Because of the relatively conservative nature of U.S. new mortgage origination during the COVID pandemic, recession, and recovery, a collapse in the U.S. housing markets seems unlikely. Even the coming rise in interest rates could be less of an issue for mortgage credit and household credit overall because monetary policy is likely to remain relatively loose and delinquency rates are likely to remain low. However, if credit expansion were to grow for lower credit quality homebuyers, then systemic financial, housing, and economic risks would increase. But that has not been the trend since the financial crisis, and it seems unlikely to occur in the year ahead. In general, it seems as if the government, financial institutions, and regulators may have at least learned the lessons of the housing and financial crisis during the Great Recession of 2007 to 2009.
Material handling outlook
The material handling manufacturing outlook for the year ahead is strong. The MHI Business Activity Index (BAI) has shown strength during the recovery period and the series that reflects new orders for the year ahead (12 months in the future), was exceptionally strong in the second half of 2020 and the early part of 2021. This bodes well for the balance of 2021 actual new orders as well as 2022 new orders.
Supply chain concerns
Some material shortages are likely to dissipate in 2022. However, there are risks that some supply chain problems persist, labor costs remain elevated, and U.S.-Chinese trade relations remain tense. These risks contribute to the potential that inflation rates remain elevated and do not swiftly fall back toward the Fed’s pre-COVID 2% target level. Strong global economic growth and relatively loose monetary policy are also likely to continue supporting demand for physical goods and commodities, like industrial metals. There are even greater upside demand and price risks for oil and petroleum fuel prices.

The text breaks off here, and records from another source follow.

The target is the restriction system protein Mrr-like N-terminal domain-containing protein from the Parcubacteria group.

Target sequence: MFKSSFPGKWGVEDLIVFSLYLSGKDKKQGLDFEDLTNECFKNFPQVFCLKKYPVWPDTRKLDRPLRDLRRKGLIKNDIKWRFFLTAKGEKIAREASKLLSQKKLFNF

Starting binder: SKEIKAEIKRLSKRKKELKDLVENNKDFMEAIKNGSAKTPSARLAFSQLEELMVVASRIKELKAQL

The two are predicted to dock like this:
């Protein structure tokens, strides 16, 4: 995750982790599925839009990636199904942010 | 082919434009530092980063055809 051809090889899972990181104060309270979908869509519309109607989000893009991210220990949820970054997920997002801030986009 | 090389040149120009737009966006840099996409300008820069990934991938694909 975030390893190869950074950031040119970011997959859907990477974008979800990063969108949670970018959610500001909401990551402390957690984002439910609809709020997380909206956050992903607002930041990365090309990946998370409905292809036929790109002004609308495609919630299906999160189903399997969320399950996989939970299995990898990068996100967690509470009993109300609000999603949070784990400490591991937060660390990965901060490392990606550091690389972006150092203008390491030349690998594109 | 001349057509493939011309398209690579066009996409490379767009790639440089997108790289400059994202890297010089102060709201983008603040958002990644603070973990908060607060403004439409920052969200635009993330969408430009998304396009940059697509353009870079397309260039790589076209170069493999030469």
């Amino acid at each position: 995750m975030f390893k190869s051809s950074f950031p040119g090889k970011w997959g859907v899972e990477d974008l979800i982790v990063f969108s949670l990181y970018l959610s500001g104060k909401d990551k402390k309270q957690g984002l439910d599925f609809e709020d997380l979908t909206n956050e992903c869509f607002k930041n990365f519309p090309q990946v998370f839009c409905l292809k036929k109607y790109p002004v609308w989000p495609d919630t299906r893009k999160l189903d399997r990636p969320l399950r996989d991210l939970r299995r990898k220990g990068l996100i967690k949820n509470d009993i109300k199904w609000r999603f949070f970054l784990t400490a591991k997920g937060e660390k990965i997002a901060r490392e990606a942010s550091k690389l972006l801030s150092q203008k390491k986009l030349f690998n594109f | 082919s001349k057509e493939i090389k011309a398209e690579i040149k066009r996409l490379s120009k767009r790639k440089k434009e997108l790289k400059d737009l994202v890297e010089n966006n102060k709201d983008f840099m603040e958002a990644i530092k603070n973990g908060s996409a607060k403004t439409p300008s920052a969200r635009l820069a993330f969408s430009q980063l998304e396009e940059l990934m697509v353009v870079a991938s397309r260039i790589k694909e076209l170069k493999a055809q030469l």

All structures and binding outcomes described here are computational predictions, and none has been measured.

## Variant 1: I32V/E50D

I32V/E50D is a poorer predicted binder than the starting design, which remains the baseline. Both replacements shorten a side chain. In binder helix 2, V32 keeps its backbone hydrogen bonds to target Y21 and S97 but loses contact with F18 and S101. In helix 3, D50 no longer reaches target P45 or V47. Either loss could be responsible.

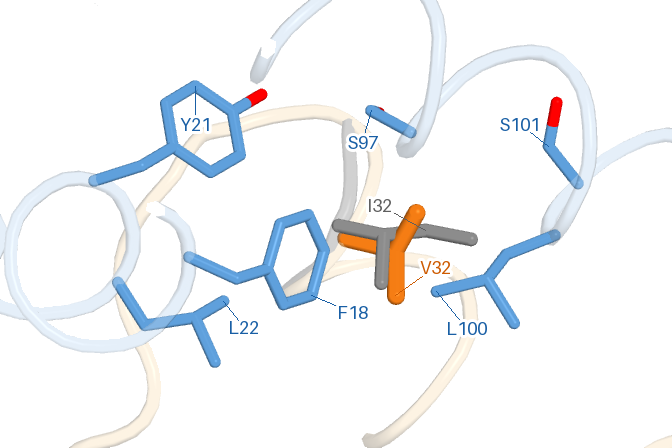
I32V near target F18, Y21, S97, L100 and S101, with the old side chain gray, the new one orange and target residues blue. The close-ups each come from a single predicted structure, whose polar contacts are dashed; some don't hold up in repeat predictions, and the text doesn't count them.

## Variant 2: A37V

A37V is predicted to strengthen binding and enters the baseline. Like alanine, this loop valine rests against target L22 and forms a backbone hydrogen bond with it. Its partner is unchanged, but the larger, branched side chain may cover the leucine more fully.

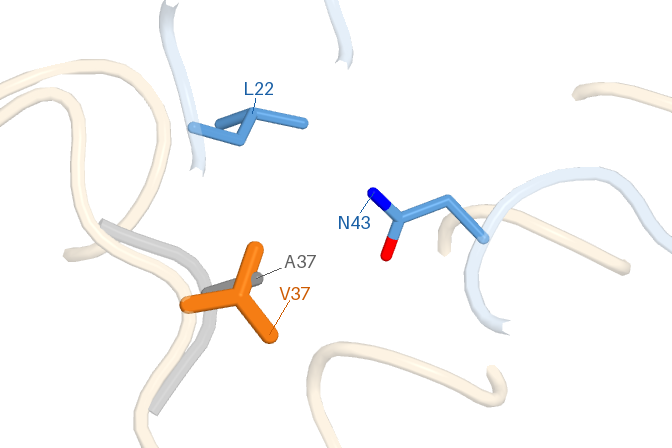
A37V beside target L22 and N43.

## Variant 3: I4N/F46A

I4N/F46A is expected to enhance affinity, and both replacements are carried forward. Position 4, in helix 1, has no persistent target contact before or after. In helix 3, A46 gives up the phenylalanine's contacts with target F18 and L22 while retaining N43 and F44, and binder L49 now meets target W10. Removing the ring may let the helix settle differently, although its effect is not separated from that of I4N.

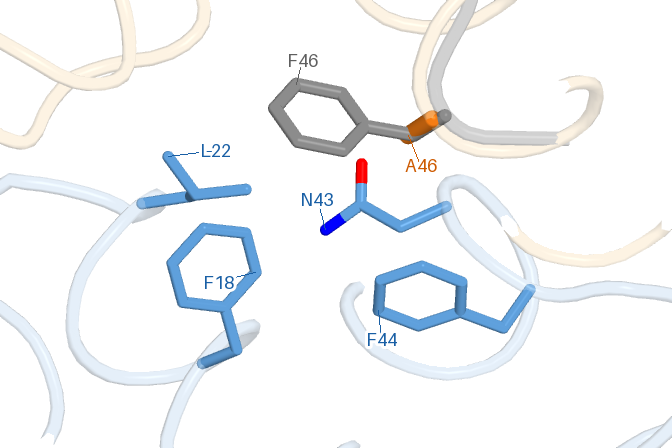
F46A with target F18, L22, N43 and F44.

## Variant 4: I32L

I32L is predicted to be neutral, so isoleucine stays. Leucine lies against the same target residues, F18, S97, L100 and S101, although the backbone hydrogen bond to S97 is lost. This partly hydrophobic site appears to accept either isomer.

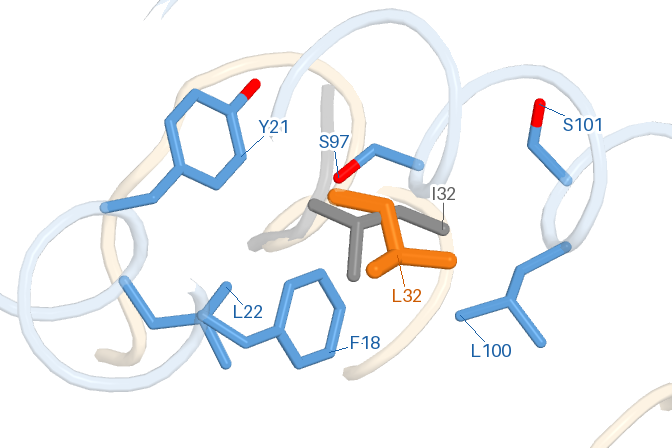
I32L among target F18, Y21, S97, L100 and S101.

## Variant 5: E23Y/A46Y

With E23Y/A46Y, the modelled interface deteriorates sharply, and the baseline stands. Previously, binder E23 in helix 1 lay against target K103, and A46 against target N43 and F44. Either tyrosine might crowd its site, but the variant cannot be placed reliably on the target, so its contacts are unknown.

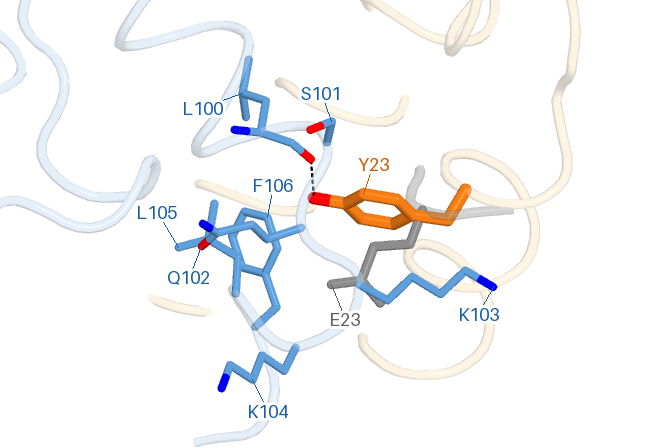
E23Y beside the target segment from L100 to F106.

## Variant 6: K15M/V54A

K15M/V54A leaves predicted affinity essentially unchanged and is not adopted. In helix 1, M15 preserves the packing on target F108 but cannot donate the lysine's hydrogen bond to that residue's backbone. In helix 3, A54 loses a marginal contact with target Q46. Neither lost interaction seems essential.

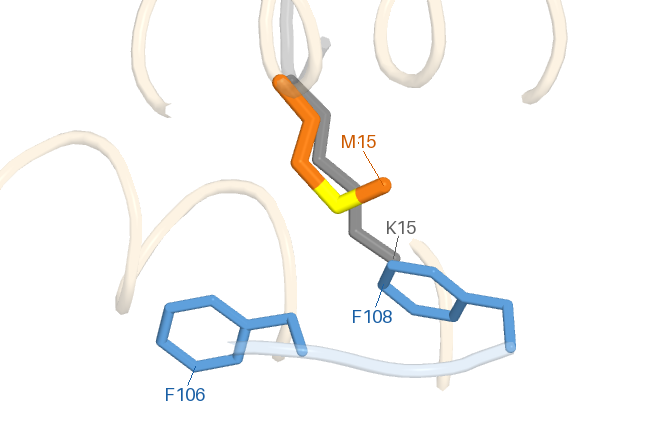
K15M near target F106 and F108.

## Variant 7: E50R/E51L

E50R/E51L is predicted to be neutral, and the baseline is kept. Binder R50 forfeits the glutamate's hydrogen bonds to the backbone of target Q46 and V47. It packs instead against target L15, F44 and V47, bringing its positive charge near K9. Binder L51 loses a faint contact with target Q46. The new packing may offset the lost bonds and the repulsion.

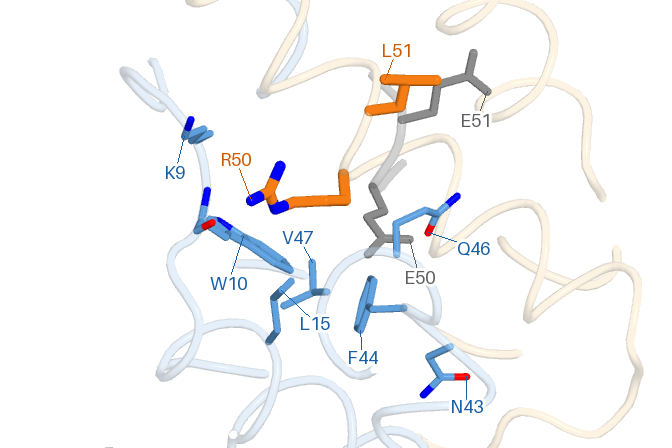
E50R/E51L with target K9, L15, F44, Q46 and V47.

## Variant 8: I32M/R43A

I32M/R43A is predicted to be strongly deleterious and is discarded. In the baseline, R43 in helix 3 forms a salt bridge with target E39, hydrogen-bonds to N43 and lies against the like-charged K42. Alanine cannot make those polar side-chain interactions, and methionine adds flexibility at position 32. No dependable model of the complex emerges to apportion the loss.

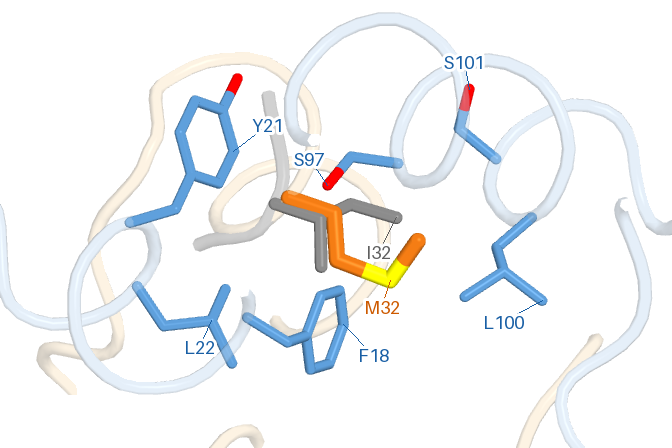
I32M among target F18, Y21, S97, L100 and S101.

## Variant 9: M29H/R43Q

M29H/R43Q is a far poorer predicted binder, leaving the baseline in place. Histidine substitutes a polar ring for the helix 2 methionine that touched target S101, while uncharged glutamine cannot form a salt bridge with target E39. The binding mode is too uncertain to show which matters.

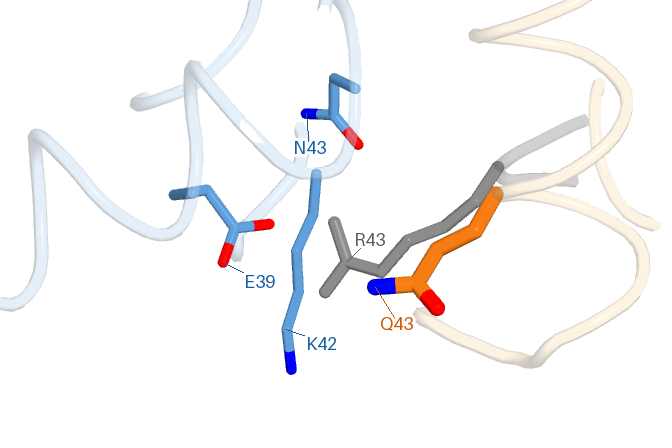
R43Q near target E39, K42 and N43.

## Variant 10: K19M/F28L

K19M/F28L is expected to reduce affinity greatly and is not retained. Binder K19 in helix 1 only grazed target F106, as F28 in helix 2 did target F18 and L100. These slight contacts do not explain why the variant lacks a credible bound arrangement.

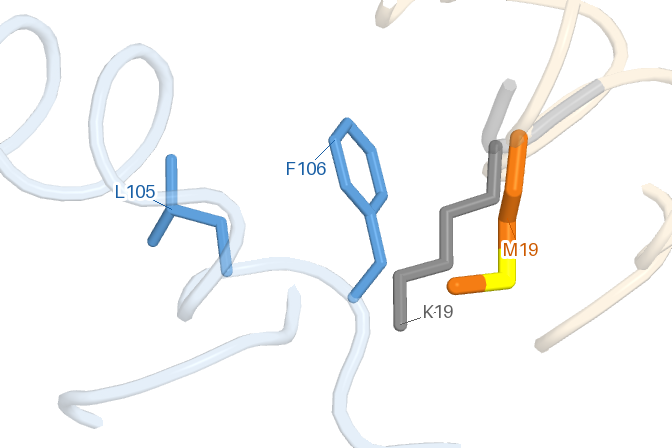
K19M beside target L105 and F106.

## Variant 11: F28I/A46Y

Oil and petroleum fuel prices in 2022
As global growth, wealth, and population continue to rise—and the world recovers more completely from COVID—oil demand is poised to rise significantly. This is likely to be especially apparent in the summer travel season of 2022. Of course, OPEC+ and U.S. shale oil producers are likely to boost production significantly in the months ahead as prices rise. But some countries already have oil and petroleum inventory levels below pre-COVID levels—at the same time that demand indicators like flying U.S. travelers and vehicle miles driven have still languished somewhat in 2021. So, what will happen when those demand indicators return to pre-COVID levels? The number of miles driven and flying U.S. travelers could reach new highs in 2022 that exceed 2019 levels, engendering a fundamental rise in crude oil and petroleum product prices.
The year ahead is likely to offer significant recovery and growth opportunities. But it’s important not to ignore the risks. Government debt, household debt, inflation, labor costs, material costs, and fuel prices all present challenges. Nevertheless, 2022 is poised to be a solid year for economic growth and material handling industries.